━━ THE RECORDS ━━
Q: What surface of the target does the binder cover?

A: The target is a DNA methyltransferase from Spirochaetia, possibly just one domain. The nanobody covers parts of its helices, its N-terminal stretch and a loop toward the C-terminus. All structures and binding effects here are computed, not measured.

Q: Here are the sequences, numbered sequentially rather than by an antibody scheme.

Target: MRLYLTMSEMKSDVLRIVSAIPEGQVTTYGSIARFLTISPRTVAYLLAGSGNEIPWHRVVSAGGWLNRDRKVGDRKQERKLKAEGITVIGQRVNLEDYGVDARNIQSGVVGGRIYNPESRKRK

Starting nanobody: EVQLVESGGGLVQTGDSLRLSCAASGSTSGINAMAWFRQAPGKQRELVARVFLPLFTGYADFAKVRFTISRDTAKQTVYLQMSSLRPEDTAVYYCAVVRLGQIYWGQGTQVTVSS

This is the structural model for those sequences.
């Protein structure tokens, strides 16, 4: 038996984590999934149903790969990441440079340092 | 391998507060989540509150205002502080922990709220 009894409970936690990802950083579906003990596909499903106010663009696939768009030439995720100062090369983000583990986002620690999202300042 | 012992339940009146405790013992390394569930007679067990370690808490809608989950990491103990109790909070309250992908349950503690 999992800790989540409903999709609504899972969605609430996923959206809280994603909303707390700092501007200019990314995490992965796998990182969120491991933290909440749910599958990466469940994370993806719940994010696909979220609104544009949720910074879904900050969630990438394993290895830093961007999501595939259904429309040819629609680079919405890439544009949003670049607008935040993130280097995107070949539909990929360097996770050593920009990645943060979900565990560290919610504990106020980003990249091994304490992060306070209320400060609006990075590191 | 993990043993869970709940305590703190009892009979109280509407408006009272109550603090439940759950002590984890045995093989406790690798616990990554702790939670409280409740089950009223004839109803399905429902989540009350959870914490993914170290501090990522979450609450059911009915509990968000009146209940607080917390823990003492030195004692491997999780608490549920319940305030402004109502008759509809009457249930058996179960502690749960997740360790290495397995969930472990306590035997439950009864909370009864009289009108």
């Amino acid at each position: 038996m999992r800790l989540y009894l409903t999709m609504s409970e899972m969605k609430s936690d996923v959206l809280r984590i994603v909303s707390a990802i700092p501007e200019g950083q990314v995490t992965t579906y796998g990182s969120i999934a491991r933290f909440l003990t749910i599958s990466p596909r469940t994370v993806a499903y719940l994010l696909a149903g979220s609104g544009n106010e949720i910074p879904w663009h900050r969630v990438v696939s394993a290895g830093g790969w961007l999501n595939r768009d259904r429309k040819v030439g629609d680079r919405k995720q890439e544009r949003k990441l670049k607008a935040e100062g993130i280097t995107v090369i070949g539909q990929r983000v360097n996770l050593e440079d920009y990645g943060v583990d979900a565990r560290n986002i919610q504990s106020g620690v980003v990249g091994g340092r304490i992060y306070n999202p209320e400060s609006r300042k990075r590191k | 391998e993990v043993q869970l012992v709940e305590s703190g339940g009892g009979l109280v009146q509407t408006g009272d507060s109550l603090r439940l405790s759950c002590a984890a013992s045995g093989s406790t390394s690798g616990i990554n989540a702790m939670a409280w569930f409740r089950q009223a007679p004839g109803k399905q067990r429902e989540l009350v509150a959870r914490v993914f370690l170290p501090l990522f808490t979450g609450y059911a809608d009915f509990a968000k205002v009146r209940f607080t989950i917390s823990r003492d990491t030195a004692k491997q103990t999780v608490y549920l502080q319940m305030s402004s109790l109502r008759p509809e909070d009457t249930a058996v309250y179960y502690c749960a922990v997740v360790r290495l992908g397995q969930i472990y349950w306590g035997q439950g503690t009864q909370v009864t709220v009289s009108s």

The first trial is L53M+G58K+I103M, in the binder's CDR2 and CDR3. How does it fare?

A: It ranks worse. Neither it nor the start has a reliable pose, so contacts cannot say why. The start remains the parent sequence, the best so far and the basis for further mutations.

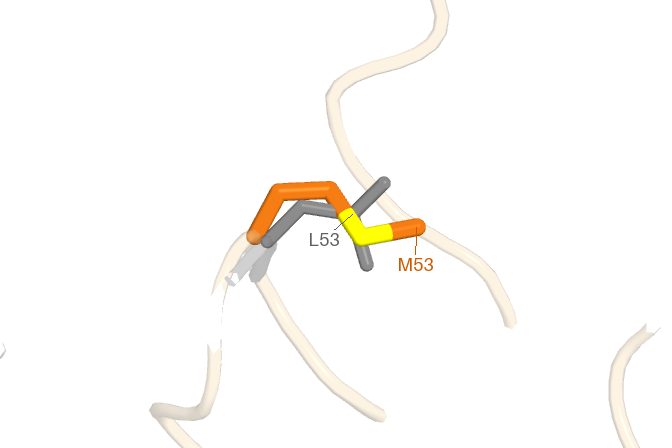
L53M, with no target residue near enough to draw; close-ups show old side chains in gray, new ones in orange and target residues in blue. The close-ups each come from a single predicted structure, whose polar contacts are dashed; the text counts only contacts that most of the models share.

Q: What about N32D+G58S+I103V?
━━━
§ EXERCISE DIRECTIONS
Only lines that contain the string "does" count; pick each one out of the records and copy it.

§ ANSWER BOX
Q: What surface of the target does the binder cover?
The first trial is L53M+G58K+I103M, in the binder's CDR2 and CDR3. How does it fare?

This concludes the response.